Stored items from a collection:
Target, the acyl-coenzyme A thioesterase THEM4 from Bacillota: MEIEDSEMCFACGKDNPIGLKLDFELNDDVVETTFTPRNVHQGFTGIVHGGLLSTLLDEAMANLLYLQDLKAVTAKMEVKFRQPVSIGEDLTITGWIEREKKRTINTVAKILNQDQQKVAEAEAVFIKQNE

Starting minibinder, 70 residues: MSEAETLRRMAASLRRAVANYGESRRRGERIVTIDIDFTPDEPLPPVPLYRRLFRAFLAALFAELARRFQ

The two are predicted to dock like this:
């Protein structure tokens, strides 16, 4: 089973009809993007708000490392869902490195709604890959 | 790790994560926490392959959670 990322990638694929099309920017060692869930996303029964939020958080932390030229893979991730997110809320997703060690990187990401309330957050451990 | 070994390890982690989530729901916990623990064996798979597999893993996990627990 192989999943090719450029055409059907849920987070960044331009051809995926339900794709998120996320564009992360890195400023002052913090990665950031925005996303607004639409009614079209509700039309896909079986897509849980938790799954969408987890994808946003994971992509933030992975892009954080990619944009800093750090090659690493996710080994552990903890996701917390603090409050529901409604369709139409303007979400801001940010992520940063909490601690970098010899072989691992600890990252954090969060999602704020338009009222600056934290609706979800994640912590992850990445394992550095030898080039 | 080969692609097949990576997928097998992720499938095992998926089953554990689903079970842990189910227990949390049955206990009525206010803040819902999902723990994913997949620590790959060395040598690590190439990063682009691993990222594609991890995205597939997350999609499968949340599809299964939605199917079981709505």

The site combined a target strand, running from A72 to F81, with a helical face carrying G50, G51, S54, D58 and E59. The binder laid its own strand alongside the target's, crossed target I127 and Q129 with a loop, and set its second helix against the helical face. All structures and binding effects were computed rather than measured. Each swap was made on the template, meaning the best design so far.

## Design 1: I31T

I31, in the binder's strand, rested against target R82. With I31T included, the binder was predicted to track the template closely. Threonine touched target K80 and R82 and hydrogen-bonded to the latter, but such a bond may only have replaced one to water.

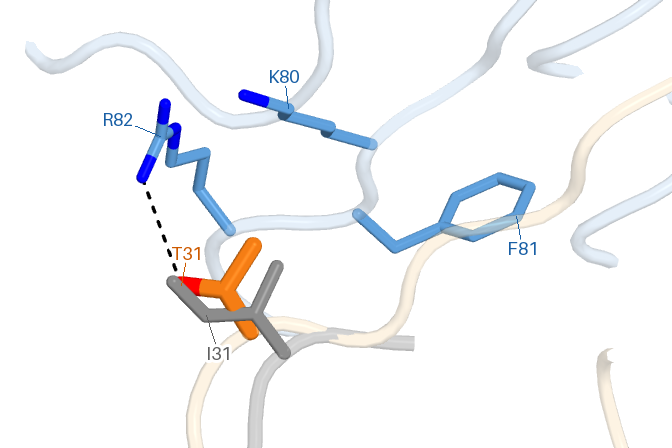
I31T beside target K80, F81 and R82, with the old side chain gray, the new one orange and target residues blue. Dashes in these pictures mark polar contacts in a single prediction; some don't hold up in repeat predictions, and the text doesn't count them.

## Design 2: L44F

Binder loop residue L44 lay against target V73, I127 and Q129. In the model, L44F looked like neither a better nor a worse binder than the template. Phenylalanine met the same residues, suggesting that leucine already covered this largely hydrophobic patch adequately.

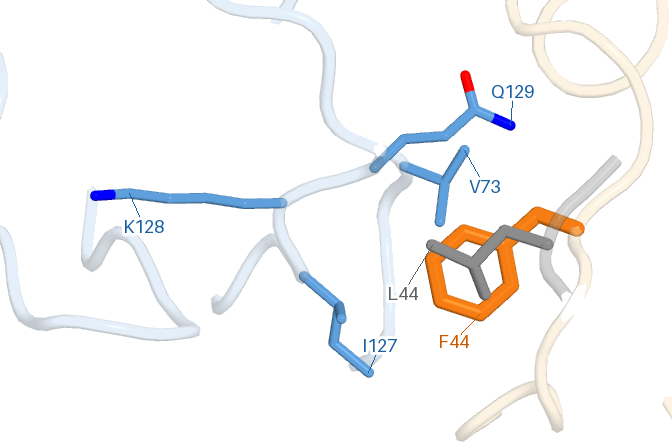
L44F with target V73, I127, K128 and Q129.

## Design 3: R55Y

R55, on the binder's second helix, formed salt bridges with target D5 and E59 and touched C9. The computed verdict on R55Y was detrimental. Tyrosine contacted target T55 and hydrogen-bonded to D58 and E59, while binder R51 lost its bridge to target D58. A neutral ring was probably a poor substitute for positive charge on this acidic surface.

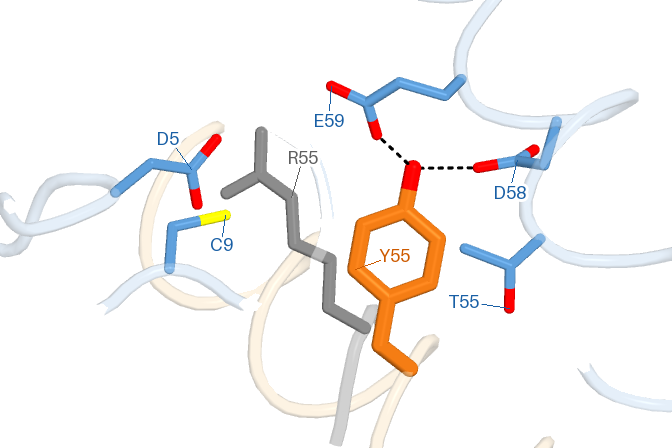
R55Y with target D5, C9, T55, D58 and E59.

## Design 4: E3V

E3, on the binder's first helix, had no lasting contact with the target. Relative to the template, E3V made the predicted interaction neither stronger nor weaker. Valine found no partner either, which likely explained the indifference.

**Work task:**
All lines from the one containing "L44F with target V73, I127, K128 and Q129." through the end of the data are to be restated exactly, with nothing else and without the pictures.

**Task output:**
L44F with target V73, I127, K128 and Q129.

## Design 3: R55Y

R55, on the binder's second helix, formed salt bridges with target D5 and E59 and touched C9. The computed verdict on R55Y was detrimental. Tyrosine contacted target T55 and hydrogen-bonded to D58 and E59, while binder R51 lost its bridge to target D58. A neutral ring was probably a poor substitute for positive charge on this acidic surface.

R55Y with target D5, C9, T55, D58 and E59.

## Design 4: E3V

E3, on the binder's first helix, had no lasting contact with the target. Relative to the template, E3V made the predicted interaction neither stronger nor weaker. Valine found no partner either, which likely explained the indifference.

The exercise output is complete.